> _What to produce_:
The task calls for the lines below from the line with "structure tokens, strides" to the line with "M47L and L32I", both ends included, copied exactly, without any pictures.
*** Opening Available data ***
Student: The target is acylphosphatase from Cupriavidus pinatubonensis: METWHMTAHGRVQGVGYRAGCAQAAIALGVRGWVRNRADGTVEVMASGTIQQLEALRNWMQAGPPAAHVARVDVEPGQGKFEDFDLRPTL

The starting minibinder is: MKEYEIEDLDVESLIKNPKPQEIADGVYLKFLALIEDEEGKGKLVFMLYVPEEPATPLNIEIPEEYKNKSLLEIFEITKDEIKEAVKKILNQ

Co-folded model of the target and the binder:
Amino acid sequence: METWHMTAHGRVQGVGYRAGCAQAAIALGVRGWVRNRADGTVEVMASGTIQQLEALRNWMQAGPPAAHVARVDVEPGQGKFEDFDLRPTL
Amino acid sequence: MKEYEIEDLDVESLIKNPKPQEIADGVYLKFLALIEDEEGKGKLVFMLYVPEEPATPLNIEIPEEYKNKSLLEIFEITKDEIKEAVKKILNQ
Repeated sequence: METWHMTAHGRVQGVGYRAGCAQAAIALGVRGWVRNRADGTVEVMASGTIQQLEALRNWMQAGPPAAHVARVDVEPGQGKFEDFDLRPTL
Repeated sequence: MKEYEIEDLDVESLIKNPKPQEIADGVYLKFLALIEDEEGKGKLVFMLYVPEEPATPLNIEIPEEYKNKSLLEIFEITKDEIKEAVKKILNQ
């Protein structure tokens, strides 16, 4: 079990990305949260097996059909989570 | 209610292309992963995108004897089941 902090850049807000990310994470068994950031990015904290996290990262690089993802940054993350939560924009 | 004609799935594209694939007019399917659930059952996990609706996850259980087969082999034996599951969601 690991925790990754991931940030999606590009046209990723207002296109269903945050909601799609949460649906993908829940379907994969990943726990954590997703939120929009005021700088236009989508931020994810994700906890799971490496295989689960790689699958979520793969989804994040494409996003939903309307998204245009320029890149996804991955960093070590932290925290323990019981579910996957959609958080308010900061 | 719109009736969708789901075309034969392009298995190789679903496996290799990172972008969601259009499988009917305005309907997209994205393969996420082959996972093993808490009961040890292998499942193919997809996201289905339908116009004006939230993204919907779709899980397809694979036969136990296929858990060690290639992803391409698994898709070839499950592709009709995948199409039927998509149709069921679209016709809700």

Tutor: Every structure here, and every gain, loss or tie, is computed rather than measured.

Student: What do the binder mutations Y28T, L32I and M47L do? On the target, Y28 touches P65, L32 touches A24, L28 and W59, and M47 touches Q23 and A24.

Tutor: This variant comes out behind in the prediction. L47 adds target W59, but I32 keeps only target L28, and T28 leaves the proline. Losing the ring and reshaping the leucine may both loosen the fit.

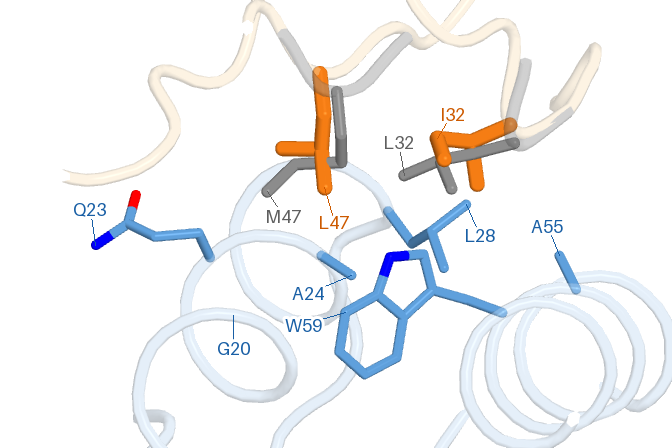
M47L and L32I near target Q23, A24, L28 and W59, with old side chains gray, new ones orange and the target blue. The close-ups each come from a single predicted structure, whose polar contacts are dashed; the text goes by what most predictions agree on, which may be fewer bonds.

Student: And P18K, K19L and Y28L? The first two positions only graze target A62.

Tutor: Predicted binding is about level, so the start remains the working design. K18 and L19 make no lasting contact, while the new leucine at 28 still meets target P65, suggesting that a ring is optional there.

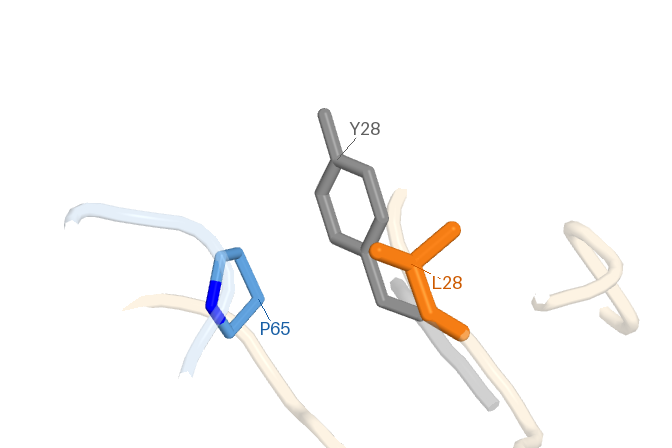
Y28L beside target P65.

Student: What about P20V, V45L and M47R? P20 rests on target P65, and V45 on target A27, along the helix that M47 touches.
*** Closing Available data ***
> _Answer section_:
């Protein structure tokens, strides 16, 4: 079990990305949260097996059909989570 | 209610292309992963995108004897089941 902090850049807000990310994470068994950031990015904290996290990262690089993802940054993350939560924009 | 004609799935594209694939007019399917659930059952996990609706996850259980087969082999034996599951969601 690991925790990754991931940030999606590009046209990723207002296109269903945050909601799609949460649906993908829940379907994969990943726990954590997703939120929009005021700088236009989508931020994810994700906890799971490496295989689960790689699958979520793969989804994040494409996003939903309307998204245009320029890149996804991955960093070590932290925290323990019981579910996957959609958080308010900061 | 719109009736969708789901075309034969392009298995190789679903496996290799990172972008969601259009499988009917305005309907997209994205393969996420082959996972093993808490009961040890292998499942193919997809996201289905339908116009004006939230993204919907779709899980397809694979036969136990296929858990060690290639992803391409698994898709070839499950592709009709995948199409039927998509149709069921679209016709809700």

Tutor: Every structure here, and every gain, loss or tie, is computed rather than measured.

Student: What do the binder mutations Y28T, L32I and M47L do? On the target, Y28 touches P65, L32 touches A24, L28 and W59, and M47 touches Q23 and A24.

Tutor: This variant comes out behind in the prediction. L47 adds target W59, but I32 keeps only target L28, and T28 leaves the proline. Losing the ring and reshaping the leucine may both loosen the fit.

M47L and L32I near target Q23, A24, L28 and W59, with old side chains gray, new ones orange and the target blue. The close-ups each come from a single predicted structure, whose polar contacts are dashed; the text goes by what most predictions agree on, which may be fewer bonds.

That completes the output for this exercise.